Jim and his two brothers spent their childhood on the old family farm in Ireland. His adventures and observations of life in County Cork in the 1940s were the material for many of his stories. Both parents were doctors in London during the Second World War, so the boys were brought up by two aunts, a cohort of much-admired farm workers, and a nanny who could never find them, let alone get them to put their shoes on. As a result, Jim had a lifelong aversion to socks and couldn't read until he went to boarding school at age 10. The first book he came across was Caesar's Gallic Wars. He never looked back.
At Trinity College Dublin, Jim captained the rowing team while studying medicine. He may have graduated sooner had sports and pubs not taken precedence over his anatomy exams. It was also at university that he met Heather Laskey, his future wife.

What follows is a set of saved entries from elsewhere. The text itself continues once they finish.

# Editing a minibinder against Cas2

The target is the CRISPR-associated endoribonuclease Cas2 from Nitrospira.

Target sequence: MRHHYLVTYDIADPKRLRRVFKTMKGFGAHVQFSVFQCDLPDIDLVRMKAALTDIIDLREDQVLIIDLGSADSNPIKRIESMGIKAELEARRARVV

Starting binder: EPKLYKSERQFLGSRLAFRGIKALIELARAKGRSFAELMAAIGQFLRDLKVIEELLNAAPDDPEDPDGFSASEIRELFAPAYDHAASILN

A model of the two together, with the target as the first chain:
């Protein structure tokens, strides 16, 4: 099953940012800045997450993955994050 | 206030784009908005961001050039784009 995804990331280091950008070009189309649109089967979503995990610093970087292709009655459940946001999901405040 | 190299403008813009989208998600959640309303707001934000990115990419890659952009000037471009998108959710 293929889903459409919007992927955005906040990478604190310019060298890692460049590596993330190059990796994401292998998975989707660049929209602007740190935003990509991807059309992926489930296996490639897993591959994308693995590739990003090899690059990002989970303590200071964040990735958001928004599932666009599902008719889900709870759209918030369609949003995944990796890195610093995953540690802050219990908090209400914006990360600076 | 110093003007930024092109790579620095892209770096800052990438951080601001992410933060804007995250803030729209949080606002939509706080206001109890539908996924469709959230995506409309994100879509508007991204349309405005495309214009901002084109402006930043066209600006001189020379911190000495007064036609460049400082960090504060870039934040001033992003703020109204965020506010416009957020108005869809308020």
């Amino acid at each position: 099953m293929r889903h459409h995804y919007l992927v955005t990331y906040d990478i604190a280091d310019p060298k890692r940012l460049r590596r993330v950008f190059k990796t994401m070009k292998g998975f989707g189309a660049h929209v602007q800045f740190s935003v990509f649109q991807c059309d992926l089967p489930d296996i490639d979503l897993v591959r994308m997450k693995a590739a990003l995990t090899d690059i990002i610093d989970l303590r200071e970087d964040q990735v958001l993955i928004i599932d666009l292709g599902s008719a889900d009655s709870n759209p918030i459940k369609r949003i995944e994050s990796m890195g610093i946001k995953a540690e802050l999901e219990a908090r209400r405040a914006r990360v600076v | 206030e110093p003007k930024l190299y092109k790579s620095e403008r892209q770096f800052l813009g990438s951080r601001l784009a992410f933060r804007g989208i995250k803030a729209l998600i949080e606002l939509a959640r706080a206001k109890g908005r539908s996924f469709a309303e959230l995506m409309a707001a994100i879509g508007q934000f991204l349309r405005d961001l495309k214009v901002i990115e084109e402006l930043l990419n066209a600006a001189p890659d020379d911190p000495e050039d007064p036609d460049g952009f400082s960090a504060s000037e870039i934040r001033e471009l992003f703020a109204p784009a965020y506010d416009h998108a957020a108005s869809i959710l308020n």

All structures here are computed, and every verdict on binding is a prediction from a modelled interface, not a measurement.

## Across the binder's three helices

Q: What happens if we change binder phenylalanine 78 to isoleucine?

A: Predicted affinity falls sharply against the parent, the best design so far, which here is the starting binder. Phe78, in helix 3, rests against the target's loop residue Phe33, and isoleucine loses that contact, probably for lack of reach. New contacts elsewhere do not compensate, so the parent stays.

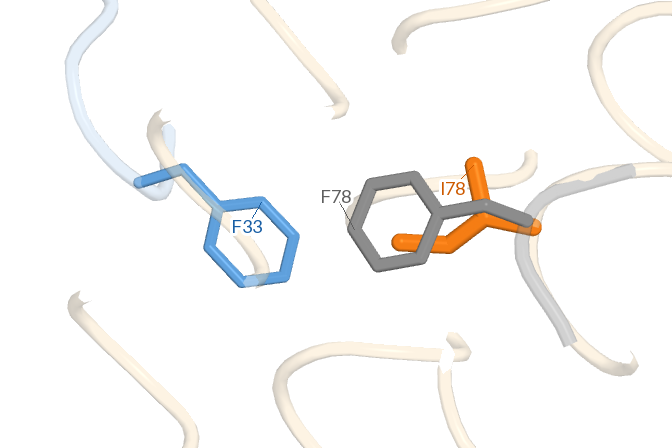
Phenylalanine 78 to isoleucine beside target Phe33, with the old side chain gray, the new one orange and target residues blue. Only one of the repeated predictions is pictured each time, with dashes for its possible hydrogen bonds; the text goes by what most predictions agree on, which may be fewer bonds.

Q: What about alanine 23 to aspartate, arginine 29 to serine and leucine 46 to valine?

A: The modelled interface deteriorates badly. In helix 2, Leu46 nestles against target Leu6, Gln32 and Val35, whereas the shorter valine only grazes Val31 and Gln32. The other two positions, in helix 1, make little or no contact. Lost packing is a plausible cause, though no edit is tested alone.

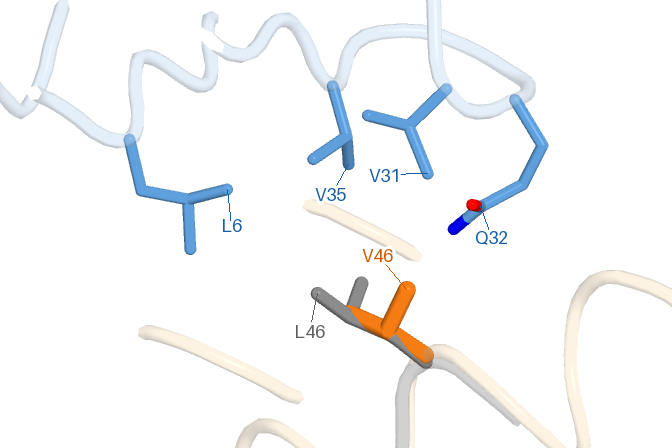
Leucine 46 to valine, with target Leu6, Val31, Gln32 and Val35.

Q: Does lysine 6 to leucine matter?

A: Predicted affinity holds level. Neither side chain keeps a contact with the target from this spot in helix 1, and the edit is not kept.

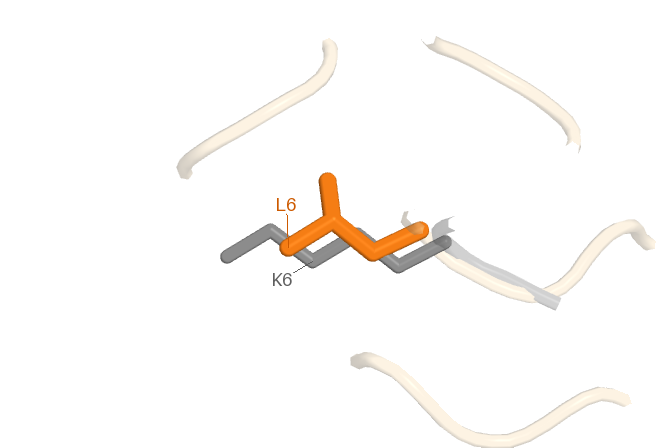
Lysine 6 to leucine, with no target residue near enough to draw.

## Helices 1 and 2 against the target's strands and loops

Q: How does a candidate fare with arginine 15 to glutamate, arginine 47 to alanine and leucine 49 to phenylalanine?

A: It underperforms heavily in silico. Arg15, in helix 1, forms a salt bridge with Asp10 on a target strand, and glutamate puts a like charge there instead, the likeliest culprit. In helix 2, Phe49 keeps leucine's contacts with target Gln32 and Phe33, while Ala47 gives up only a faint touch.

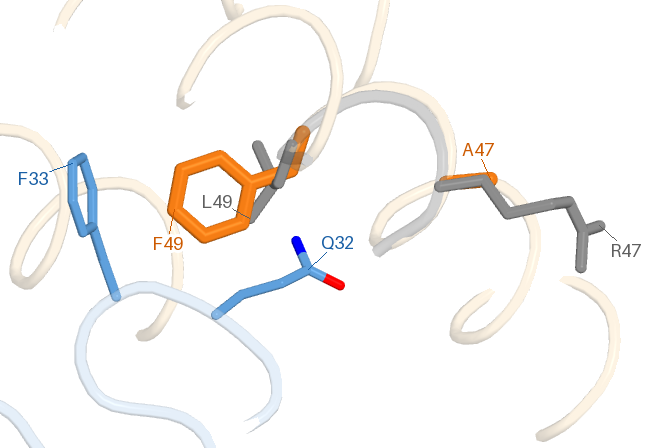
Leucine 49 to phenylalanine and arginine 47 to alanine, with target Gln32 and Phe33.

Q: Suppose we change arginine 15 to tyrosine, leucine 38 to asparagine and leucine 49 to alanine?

If vehicles were an indicator of immigrant success, Jim was on a downward trajectory. The couple's first move to Canada in 1965 was accompanied by their vintage Rolls Bentley which provided a stately drive across the continent to Watson Lake, Yukon where Jim worked as a general practitioner. Settling in Halifax in 1976, Jim purchased a series of vehicles, each one, as far as his children were concerned, more embarrassing than the previous (for heaven's sake, he was now a psychiatrist!). The decline culminated with the purchase of a Soviet-era Skoda in the mid-80's which for weeks included a loudly flapping piece of plastic for a window.
Jim moved his practice to Cape Breton so that he could more easily enjoy nature and outdoor pursuits like kayaking and cross-country skiing. He was a founding member of the Bras d'Or Stewardship Society, serving as a board member for 20 years, and generously supported other environmental organizations. He was also well-known for sharing his disapproval of recreational vehicles. After vehemently voicing his annoyance about a near miss with a snowmobiler, a local humourist sign-posted the trail "O'Brien's Lament".

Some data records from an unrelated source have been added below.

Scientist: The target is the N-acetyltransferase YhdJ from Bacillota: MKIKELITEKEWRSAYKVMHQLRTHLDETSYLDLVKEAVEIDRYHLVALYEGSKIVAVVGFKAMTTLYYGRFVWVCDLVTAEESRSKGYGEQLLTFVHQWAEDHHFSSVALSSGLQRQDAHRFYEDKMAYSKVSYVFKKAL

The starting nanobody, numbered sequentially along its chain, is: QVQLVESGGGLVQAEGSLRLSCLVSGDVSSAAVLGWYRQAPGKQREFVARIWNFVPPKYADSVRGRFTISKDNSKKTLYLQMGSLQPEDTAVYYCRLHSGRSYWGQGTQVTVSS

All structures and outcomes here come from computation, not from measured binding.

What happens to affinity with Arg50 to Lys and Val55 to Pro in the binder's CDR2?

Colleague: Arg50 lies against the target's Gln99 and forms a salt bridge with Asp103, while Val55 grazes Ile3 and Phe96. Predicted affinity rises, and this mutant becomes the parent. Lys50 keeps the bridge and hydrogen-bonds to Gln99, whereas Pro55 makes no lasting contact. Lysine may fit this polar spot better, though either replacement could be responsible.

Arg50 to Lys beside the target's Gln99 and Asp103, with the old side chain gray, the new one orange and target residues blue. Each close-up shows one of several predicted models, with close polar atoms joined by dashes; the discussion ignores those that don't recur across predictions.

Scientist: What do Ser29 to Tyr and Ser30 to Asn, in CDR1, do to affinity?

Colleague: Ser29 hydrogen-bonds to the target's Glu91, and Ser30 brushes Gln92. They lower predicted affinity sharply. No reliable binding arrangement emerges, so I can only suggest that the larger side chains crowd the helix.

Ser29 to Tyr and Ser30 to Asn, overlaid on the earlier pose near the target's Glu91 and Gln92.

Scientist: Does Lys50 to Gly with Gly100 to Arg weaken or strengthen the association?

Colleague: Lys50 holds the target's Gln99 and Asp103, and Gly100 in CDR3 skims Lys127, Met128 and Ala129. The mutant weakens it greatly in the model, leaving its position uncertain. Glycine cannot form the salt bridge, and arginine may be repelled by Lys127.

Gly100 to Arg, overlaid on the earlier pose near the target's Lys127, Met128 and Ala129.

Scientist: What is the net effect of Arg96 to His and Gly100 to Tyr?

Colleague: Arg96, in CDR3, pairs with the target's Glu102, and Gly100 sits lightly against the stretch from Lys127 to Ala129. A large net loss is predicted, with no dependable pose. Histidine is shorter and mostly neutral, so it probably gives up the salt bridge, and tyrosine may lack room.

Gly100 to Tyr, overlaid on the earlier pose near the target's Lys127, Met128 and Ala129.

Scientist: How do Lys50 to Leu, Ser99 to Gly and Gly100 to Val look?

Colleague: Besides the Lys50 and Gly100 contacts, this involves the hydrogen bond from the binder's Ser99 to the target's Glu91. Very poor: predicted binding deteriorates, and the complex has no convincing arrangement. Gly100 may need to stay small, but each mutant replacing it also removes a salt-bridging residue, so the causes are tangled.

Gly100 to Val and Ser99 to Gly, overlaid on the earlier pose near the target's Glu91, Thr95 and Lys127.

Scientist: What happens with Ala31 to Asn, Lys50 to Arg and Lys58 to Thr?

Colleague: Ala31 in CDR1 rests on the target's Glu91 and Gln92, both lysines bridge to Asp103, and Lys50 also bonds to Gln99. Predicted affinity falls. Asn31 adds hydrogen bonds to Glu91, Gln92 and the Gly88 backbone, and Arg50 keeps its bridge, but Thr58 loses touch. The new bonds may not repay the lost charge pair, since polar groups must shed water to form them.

A sartorial trendsetter and the envy of many a man, Jim set the bar high. He wore his old Irish sweaters (more holes, patches and duct tape than wool) with panache. Nevertheless, he always looked stylish at social events, and according to CBC radio host Steve Sutherland, may have been the only person on Cape Breton Island who could pull off wearing a cravat.
As a psychiatrist Jim took pride in serving far-flung communities in Cape Breton – few winter blizzards prevented "Dr. Tune-Up" from seeing his patients. Although he extolled the advancements of anti-depressants, he did not hesitate to call out the manipulations of "Big Pharma". This was a bummer for his less scrupulous children, who pined to go on holidays to exotic locales on the company dime.

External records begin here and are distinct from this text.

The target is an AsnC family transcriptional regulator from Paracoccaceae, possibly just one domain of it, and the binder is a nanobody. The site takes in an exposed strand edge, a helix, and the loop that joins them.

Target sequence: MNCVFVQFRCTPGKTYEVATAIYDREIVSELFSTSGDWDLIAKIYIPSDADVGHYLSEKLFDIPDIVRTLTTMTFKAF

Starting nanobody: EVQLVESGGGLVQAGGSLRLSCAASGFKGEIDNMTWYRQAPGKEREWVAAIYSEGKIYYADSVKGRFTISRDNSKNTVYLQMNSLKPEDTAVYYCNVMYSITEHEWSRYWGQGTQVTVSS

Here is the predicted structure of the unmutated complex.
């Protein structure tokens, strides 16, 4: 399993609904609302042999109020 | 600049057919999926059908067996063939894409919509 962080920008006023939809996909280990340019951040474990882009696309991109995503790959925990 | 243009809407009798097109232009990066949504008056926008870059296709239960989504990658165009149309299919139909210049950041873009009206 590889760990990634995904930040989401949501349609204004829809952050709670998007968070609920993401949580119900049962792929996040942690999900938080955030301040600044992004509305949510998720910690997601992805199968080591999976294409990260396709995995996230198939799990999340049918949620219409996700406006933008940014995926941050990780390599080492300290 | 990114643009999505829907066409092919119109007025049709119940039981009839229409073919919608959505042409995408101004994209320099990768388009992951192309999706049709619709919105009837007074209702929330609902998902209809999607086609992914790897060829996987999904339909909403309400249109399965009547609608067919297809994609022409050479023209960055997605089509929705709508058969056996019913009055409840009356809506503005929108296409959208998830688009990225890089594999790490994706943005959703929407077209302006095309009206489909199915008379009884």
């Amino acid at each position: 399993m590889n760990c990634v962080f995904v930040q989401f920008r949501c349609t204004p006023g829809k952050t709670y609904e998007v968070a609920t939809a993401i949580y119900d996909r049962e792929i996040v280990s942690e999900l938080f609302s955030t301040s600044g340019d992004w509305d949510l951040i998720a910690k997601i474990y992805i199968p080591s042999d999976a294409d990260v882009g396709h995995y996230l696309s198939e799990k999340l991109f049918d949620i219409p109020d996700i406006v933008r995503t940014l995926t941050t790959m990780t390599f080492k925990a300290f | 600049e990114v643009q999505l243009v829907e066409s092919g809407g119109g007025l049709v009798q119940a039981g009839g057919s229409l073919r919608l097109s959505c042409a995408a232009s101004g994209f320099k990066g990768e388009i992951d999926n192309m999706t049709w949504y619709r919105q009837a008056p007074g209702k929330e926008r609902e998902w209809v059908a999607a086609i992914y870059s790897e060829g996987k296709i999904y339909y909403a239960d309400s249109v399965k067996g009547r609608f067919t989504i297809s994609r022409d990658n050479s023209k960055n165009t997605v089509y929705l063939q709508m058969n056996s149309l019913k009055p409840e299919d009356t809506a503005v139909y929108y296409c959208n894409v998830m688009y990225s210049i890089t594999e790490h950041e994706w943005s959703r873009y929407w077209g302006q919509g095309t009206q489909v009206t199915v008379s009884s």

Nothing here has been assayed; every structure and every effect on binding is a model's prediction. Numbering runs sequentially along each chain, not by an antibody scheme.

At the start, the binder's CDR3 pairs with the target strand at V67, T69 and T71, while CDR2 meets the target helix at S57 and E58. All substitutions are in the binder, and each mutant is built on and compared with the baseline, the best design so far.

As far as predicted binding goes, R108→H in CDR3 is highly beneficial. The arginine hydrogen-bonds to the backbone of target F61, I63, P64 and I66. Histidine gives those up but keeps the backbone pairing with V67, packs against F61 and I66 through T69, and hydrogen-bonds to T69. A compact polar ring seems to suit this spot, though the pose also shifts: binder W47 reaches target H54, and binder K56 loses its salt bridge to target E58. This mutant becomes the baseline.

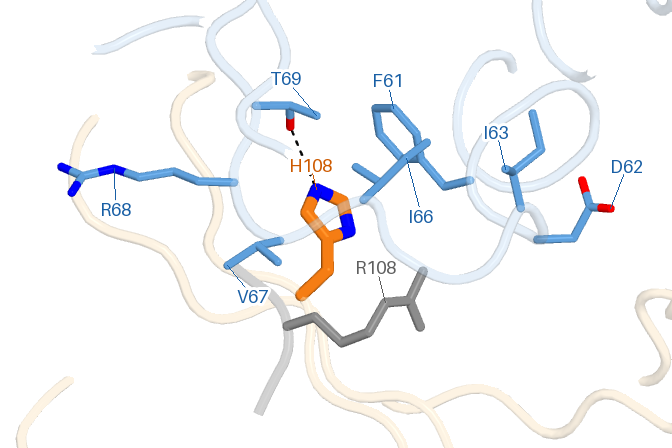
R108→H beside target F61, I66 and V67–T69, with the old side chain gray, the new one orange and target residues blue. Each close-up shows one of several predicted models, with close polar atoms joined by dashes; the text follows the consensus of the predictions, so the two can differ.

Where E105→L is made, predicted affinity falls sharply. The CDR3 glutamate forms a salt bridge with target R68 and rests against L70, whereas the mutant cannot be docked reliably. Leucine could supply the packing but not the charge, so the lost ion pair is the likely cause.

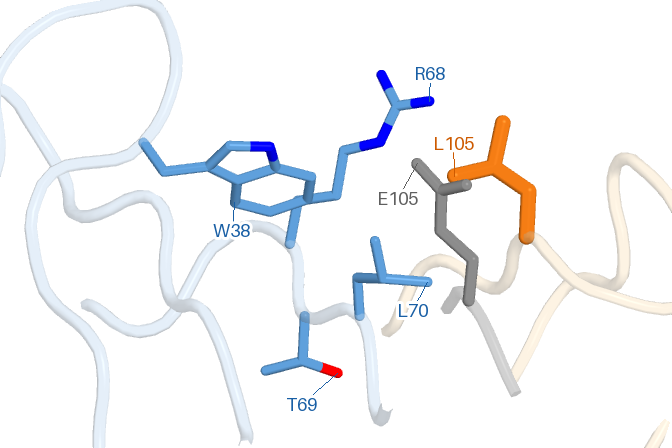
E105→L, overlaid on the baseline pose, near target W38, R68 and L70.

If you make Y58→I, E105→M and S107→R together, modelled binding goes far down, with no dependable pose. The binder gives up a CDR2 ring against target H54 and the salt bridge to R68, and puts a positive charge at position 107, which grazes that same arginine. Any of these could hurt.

Possessing a powerful intellect and curiosity, Jim was known for his story-telling and wit. He wrote two memoirs: Willowbrook, a Flawed Eden and He's Around Here Somewhere.
A skilled carpenter, he crafted beautiful salad bowls, plates, chairs and intricate dollhouses as well as sometimes aesthetically dubious household ‘improvements'. He was very proud that the Wren's Nest Pub in Dublin, Ireland (est. 1588!) still bears a sign he carved in the early 1970's.
In his mid-60's after undergoing quadruple by-pass surgery, he set himself three major goals: kayak from Halifax to his Cape Breton home, swim a mile across the Bras d'Or Lakes and cross-country ski across the Cape Breton highlands. All successfully completed.
The great sadness of Jim's life was the death of his first-born child, Harry. Like many of his generation, his grief was private though ever-present; he rarely spoke of it, a burden he kept with him to the end of his life.
Jim died surrounded by family in Cape Breton Regional Hospital. He leaves his wife Heather, who has lost her best companion; their children, Finn (Sachiko), Rebecca (Lars) and Minga (Chris); grandchildren, Olivia and Freddy; his older brother, Dick (Catherine), and many nieces, nephews, and friends. A full life: well lived, much loved. He and his stories will be missed terribly.